Teacher Puts Together Funny Bottle Flipping Video Mocking Trends
Bottle flipping is one of those internet fads that every high schooler wanted to be a part of. Flipping a quarter-filled bottle of water and getting it to land standing up is not impressive. In fact, it’s extremely easy. But the fun part of the viral videos is watching the overreaction by large classrooms of teens. They scream and cheer as if the bottle flip is a game-winning buzzer beater from half court. I’ve had a lot of good laughs from those videos.
Sixth grade teacher Nathan Marshall eventually got burned out with his students bottle flipping in class during inappropriate times. He banned the act in his class back on December 6. But then the next day, he started creating an epic bottle flip trick video that took six months to shoot and edit. He pretty hilariously ties into other outdated trends like the Thug Life sunglasses, dabbing, and yelling “Kobe” after nailing a basket.
Marshal took the time to answer some FAQs regarding the video.

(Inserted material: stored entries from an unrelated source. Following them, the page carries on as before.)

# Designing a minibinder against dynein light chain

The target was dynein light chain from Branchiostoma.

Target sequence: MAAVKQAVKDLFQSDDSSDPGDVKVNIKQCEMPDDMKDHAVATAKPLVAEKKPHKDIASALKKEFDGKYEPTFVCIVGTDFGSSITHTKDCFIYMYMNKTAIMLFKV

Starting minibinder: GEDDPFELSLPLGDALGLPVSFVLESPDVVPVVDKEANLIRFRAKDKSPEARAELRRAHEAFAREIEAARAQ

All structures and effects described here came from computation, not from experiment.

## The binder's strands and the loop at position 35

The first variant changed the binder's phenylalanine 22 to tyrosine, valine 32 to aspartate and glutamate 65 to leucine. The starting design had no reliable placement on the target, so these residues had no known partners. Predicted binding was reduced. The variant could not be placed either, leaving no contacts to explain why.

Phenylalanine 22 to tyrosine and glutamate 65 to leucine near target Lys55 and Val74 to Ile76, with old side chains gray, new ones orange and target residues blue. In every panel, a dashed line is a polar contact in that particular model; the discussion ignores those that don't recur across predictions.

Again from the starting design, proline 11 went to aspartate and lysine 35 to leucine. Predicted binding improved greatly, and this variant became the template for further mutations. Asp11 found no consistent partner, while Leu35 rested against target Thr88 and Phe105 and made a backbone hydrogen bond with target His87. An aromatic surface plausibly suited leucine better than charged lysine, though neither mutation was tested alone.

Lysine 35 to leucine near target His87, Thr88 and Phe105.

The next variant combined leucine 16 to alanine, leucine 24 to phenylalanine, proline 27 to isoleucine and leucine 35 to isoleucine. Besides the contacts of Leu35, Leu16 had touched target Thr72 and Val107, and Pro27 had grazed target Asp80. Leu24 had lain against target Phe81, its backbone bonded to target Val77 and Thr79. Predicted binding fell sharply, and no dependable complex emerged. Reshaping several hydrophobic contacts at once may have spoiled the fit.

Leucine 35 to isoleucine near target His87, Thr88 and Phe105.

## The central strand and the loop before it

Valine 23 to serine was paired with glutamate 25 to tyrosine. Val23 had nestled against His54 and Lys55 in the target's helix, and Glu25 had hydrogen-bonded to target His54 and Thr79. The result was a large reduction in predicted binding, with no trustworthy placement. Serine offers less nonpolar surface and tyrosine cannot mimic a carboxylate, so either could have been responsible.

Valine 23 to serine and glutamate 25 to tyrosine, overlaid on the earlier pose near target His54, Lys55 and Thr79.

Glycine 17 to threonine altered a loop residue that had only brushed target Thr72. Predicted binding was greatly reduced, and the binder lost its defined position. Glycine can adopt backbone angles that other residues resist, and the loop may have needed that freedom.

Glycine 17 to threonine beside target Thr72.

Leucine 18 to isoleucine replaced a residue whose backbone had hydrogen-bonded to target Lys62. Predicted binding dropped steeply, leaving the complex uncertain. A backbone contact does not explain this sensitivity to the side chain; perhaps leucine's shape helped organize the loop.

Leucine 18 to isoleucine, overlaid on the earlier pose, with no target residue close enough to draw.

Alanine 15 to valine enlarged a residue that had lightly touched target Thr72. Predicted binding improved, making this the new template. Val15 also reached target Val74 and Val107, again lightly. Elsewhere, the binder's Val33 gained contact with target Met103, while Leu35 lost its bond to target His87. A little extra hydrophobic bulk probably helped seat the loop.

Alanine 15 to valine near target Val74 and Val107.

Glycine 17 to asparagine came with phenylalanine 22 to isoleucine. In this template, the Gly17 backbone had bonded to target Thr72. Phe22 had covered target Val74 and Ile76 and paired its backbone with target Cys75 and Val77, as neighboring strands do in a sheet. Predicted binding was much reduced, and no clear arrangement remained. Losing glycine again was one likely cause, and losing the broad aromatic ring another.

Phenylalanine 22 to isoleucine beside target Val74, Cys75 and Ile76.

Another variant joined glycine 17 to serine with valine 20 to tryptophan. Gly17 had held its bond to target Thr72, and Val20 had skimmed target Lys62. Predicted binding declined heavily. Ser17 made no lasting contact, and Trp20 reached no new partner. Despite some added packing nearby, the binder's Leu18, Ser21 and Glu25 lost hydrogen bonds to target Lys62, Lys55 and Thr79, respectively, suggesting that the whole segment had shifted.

Why did you ban bottle flipping?
The grade 6 teachers really tried to meet the kids halfway on this one this year. We worked bottle flipping into our motion geometry unit in math, we used bottle flipping to develop testable questions and identify variables in science, but by November the kids still couldn’t resist the urge to flip the water bottles on their desks at the most inopportune times. Recess? Fair game.
Why didn’t you release this when it would have actually been relevant?

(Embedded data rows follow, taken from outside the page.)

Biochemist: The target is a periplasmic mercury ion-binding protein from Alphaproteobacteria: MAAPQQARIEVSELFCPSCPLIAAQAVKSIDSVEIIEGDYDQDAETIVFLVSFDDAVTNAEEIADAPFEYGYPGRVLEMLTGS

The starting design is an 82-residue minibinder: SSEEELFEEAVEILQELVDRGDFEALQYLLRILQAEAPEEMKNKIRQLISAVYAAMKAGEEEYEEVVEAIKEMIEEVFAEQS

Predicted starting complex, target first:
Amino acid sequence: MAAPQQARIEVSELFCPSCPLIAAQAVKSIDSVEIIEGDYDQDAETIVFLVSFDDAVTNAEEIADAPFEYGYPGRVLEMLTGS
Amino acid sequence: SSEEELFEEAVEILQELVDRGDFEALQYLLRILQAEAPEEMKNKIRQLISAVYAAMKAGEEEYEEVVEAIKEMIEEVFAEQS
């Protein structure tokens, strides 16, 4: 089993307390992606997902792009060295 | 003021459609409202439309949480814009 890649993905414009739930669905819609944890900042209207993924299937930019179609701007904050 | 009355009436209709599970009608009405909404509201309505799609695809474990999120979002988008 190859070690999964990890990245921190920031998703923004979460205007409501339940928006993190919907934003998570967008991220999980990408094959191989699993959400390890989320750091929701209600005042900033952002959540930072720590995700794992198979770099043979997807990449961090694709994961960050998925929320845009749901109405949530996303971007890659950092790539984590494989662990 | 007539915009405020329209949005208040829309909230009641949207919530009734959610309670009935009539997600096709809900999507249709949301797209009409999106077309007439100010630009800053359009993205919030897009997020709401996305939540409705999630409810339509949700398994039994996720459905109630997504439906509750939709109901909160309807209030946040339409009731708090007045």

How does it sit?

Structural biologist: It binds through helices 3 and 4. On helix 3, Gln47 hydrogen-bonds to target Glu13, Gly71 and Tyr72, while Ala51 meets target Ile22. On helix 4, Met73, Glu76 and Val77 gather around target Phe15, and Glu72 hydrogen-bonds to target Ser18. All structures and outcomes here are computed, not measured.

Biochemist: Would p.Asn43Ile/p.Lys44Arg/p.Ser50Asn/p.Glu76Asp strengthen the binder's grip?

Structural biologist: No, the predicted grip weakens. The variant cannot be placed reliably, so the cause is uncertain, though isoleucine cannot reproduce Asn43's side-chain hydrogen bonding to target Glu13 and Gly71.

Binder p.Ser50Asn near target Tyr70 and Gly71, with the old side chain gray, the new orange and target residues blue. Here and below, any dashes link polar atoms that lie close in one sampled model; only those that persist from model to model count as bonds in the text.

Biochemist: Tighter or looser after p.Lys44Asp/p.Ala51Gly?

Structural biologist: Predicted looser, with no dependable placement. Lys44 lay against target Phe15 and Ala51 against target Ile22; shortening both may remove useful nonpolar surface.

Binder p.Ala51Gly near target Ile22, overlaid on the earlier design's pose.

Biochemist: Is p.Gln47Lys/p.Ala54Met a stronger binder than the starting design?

Because it was funnier to release it when it wasn’t. Most of the clips were filmed between Christmas break and January, so I’ve been sitting on the footage for a while. As a teacher working with students who jump on countless trends that rise and fall throughout the year, irrelevance became part of the joke.
Why didn’t you upload the students’ reactions?
Privacy protection, and because the comments section is rarely a kind place.
Where are the fidget spinners?
My grade partner made the second half of the video (which we also showed on the last day of the school). It prominently features a fidget spinner and references at least 10 other memes, but we used far too much copy written content to release it publicly.
Why did you film vertically?
I was camera flipping obvs.
I look forward to whatever trends Marshall mocks in next year’s video.